Esta medicação via oral usualmente é prescrita de duas até quatro vezes ao dia. É importante levar esta informação também aos seus outros médicos. Fazendo isso você estará contribuindo para que eles não lhe prescrevam drogas que possam causar interações medicamentosas perigosas.

A seguir citamos alguns inibidores da anidrase carbônica comumente prescritos e seus efeitos adversos:

CIRURGIA

CIRURGIA A LASER

A cirurgia a LASER tornou-se um método popular como passo intermediário entre as drogas e a cirurgia tradicional. O tipo mais comumente empregado para o glaucoma de ângulo aberto é chamado trabeculoplastia. Este procedimento dura de 10 a 20 minutos, não causa dor e pode ser efetuado no consultório médico.

O feixe de LASER é focalizado acima do ponto de drenagem do olho. Ao contrário do que muitas pessoas imaginam, o LASER não "fura" o olho. Ao invés disso, seu calor intenso e localizado, faz com que algumas áreas do mecanismo de drenagem abram-se, resultando em uma passagem mais fácil do fluido intra-ocular para fora do olho.
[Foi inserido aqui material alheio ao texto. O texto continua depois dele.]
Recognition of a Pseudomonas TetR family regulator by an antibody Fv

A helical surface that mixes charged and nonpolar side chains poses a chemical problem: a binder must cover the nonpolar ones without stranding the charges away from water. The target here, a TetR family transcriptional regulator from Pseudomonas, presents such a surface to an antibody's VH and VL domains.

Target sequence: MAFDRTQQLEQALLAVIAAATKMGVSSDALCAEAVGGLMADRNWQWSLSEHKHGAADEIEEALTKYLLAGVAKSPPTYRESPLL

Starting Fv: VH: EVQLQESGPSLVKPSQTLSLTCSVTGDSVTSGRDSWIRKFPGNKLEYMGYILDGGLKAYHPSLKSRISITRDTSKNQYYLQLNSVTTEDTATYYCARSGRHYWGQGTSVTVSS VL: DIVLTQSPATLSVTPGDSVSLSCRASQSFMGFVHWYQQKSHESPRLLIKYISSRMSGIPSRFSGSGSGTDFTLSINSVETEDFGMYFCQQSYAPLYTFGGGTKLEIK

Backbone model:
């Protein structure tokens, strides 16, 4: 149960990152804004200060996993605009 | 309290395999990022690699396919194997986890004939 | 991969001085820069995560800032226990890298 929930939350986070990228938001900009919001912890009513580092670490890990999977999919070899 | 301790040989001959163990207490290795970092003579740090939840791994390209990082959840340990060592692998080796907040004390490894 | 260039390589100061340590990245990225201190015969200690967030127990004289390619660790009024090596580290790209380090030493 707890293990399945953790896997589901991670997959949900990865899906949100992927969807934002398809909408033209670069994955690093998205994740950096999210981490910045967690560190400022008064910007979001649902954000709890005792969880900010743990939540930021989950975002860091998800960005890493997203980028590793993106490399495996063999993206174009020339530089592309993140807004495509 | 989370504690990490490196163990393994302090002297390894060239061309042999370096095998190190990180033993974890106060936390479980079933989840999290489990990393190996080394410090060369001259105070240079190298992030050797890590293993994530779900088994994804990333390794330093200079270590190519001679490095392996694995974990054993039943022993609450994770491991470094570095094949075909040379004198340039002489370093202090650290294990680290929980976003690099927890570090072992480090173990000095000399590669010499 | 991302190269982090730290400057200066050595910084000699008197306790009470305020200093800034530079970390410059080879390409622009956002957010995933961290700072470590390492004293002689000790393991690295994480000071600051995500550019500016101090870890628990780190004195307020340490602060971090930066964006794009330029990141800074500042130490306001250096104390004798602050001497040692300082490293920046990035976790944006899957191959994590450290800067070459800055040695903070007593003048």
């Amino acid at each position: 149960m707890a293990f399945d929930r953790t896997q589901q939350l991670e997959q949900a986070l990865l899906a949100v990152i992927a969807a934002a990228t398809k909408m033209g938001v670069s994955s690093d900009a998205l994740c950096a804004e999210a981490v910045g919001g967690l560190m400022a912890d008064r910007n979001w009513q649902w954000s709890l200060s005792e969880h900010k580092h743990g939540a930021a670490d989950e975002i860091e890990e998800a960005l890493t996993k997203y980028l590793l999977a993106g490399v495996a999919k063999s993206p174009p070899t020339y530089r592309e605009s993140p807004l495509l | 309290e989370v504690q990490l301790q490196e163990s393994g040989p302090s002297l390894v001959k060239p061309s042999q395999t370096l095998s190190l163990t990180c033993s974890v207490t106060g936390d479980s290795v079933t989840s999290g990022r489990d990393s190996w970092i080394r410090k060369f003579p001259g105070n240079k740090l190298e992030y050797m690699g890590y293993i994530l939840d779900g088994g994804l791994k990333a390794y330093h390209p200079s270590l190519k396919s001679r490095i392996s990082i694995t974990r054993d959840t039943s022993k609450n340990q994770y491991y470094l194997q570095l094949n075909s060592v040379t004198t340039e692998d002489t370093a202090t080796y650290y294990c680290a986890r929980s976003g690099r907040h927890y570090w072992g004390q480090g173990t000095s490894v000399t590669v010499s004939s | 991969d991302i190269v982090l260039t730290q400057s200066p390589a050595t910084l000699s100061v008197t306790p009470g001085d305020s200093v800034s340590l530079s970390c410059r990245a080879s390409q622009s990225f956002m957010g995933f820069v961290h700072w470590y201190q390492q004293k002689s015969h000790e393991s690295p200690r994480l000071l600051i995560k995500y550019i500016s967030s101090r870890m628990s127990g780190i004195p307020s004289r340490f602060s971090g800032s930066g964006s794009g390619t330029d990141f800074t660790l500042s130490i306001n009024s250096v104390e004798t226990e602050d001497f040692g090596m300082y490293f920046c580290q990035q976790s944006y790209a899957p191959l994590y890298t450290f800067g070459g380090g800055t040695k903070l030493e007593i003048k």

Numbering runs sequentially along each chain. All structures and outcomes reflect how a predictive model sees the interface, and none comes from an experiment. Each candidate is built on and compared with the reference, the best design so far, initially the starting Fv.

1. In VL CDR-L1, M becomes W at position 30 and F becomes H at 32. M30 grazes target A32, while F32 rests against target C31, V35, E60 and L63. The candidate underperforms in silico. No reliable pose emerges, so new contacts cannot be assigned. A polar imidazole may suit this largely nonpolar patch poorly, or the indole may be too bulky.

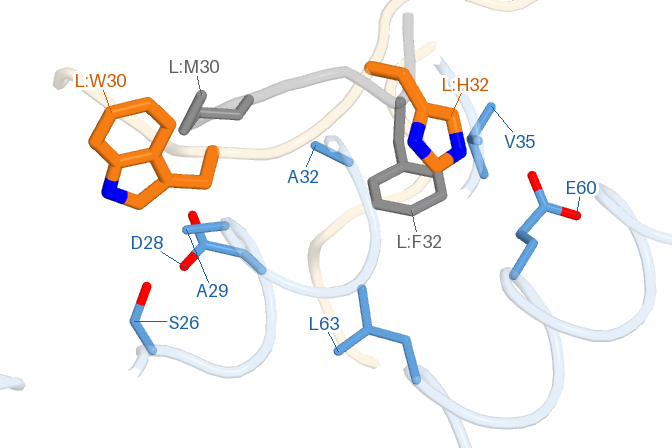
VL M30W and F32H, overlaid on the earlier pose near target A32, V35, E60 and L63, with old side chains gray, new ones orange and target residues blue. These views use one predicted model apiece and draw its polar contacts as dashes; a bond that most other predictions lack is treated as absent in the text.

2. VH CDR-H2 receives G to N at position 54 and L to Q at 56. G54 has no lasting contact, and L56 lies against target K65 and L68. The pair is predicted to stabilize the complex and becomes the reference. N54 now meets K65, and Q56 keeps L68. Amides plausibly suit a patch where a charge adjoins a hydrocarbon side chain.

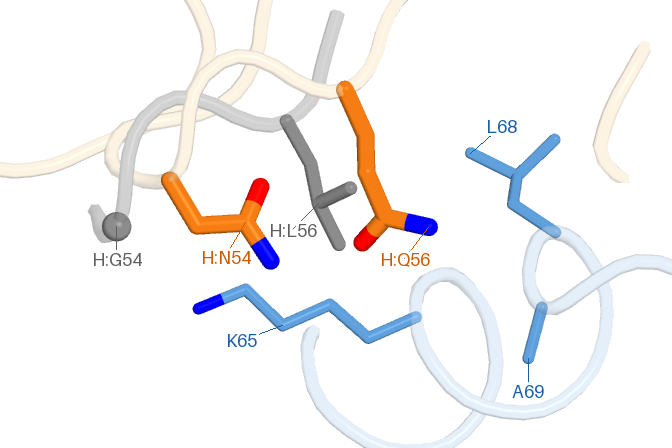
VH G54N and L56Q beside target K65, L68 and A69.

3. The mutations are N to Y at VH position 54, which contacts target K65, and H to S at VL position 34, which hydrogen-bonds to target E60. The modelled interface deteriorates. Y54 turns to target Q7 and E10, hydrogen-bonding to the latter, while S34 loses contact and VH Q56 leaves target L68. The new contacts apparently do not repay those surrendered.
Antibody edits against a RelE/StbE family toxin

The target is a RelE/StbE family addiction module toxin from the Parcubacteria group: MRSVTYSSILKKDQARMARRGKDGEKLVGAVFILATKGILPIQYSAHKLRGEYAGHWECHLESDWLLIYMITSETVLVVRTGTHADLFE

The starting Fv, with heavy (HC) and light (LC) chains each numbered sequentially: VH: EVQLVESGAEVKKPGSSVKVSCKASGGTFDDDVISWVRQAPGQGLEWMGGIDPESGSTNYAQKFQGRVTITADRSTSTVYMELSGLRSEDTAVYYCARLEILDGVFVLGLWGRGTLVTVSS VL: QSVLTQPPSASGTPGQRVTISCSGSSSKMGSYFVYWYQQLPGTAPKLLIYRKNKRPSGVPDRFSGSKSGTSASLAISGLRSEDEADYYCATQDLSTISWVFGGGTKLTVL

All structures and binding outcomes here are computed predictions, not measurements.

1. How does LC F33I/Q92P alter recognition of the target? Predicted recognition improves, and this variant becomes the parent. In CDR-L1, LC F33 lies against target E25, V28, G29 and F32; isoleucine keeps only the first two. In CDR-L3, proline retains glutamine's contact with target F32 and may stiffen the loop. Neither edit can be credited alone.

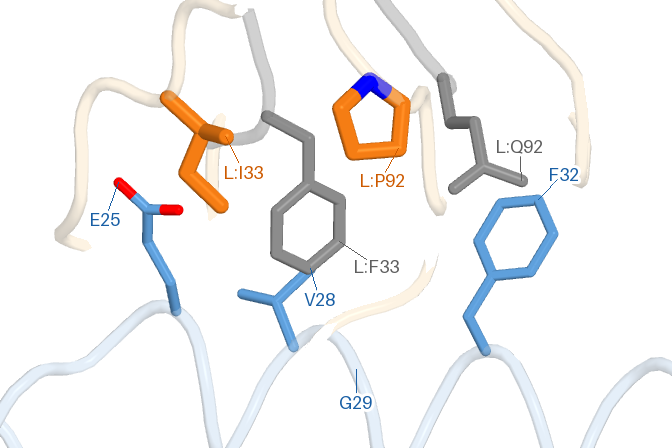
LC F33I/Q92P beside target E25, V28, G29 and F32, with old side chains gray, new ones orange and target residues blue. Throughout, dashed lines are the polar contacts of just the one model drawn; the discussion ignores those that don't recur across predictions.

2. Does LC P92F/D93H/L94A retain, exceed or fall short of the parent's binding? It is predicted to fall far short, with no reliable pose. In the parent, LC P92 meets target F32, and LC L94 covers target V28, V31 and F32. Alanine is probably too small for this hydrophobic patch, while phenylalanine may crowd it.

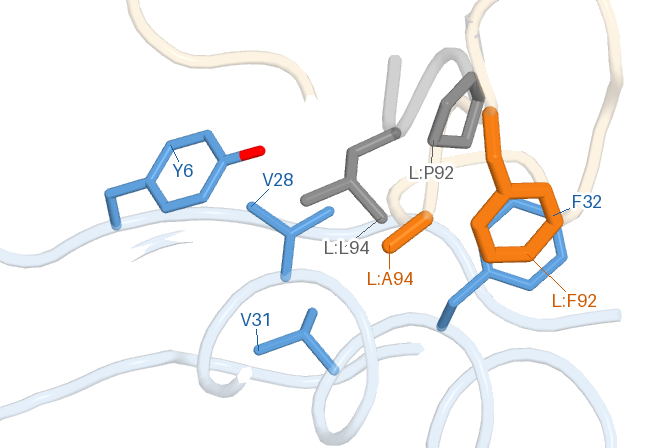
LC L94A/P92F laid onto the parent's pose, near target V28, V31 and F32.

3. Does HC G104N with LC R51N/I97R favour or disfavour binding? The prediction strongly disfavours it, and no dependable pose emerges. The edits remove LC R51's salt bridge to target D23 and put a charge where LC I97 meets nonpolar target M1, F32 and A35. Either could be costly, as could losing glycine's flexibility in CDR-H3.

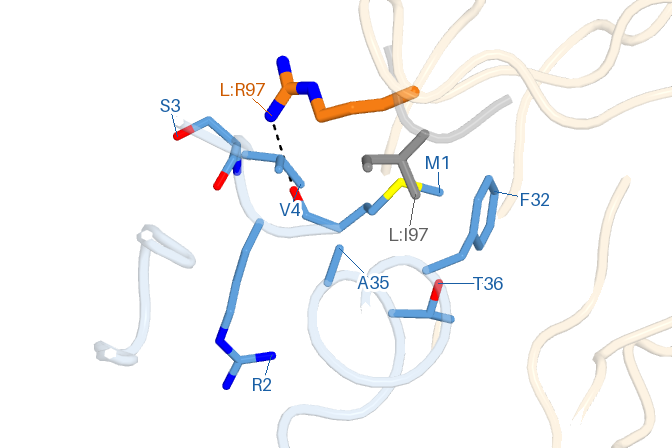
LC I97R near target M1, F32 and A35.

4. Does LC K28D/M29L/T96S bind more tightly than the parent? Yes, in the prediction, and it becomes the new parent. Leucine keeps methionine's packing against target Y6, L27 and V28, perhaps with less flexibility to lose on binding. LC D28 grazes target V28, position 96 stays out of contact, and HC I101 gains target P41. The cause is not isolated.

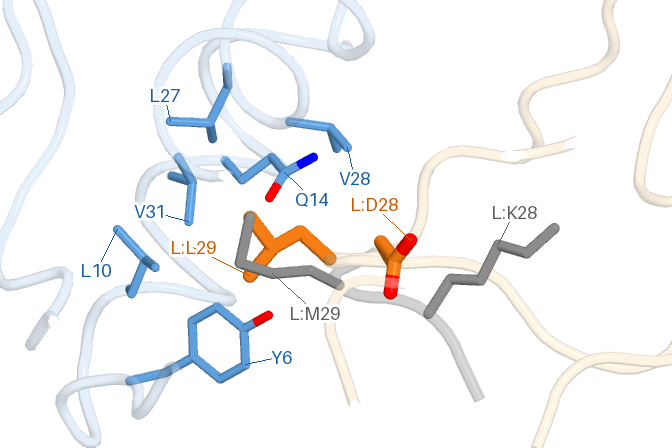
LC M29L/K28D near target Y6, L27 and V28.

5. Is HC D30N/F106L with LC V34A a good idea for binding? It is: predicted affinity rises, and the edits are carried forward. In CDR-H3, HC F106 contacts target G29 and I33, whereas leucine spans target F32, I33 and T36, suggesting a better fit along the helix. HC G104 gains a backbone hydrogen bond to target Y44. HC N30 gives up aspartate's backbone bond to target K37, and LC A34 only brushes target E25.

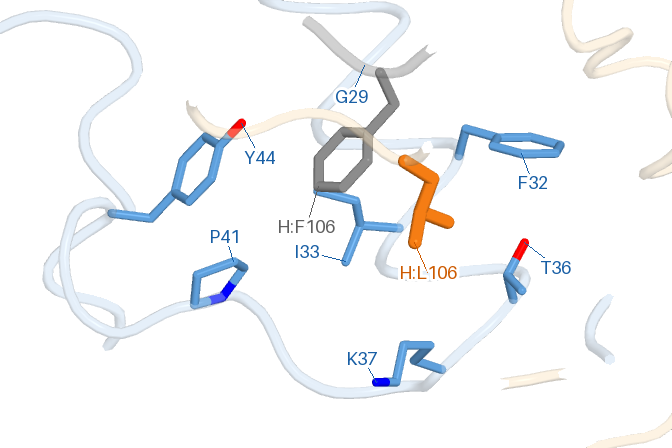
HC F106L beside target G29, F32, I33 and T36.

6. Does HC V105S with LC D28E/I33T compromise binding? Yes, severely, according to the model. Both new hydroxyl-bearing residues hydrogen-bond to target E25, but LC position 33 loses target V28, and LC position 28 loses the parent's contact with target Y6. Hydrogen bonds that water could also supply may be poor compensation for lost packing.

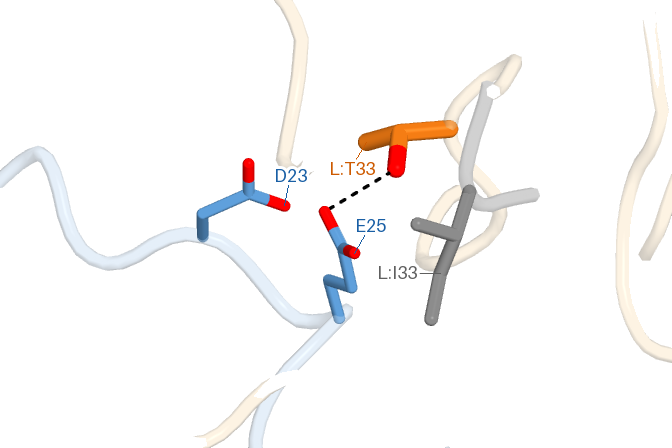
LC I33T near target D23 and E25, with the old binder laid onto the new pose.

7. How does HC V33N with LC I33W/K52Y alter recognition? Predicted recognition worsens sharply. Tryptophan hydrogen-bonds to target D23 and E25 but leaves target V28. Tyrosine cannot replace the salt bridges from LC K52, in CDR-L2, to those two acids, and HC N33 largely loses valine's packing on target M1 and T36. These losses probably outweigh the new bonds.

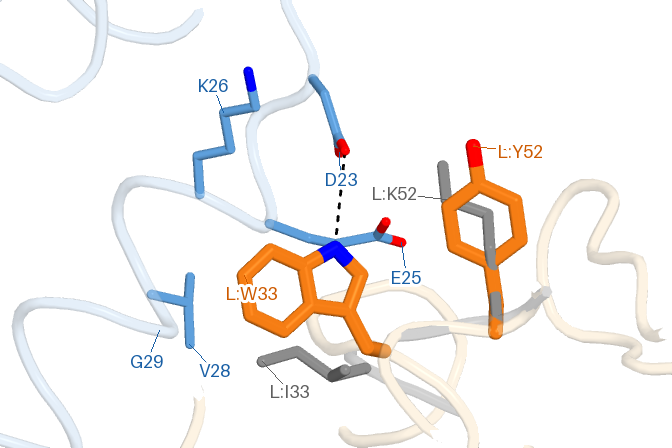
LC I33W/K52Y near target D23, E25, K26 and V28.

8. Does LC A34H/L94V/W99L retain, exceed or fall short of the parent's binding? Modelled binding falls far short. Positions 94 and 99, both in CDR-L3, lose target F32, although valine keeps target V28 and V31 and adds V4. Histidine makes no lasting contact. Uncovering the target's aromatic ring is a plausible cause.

Você pode ir para casa e retomar suas atividade normais logo após a cirurgia. Seu médico deve verificar a pressão de seu olho em uma ou duas horas após o procedimento. Após este procedimento, quase 80% de todos os pacientes respondem suficientemente bem, adiando um procedimento cirúrgico mais complexo.

Pode levar algumas semanas para observar-se a real diminuição da pressão ocular, motivo pelo qual você deve continuar com a medicação até que seu médico julgue necessário. Catarata não é um efeito adverso do LASER e as complicações são insignificantes, daí por que este método tornou-se extremamente popular.

CIRURGIA TRADICIONAL

A mais comum das cirurgias é chamada trabeculectomia. Nesse procedimento, o cirurgião remove uma pequena parte da malha trabecular - ponto de drenagem. Isto facilita a saída do humor aquoso, reduzindo a pressão. Este procedimento geralmente é feito sob anestesia local, tanto a nível ambulatorial como hospitalar. É importante notar que seus olhos não terão a mesma visão durante algumas semanas após o procedimento.

Apesar de a trabeculectomia ser um procedimento cirúrgico relativamente seguro, aproximadamente um terço dos pacientes desenvolvem catarata num prazo de cinco anos. Após a cirurgia muitos pacientes podem descontinuar o uso de medicamentos antiglaucomatosos. Talvez 10 a 15% dos pacientes necessitem alguma cirurgia adicional.

CONCLUSÃO

O exame oftalmológico de rotina é vital para a saúde de seus olhos. No caso de seu médico oftalmologista detectar glaucoma, o tratamento precoce pode ajudar a prevenir a perda visual.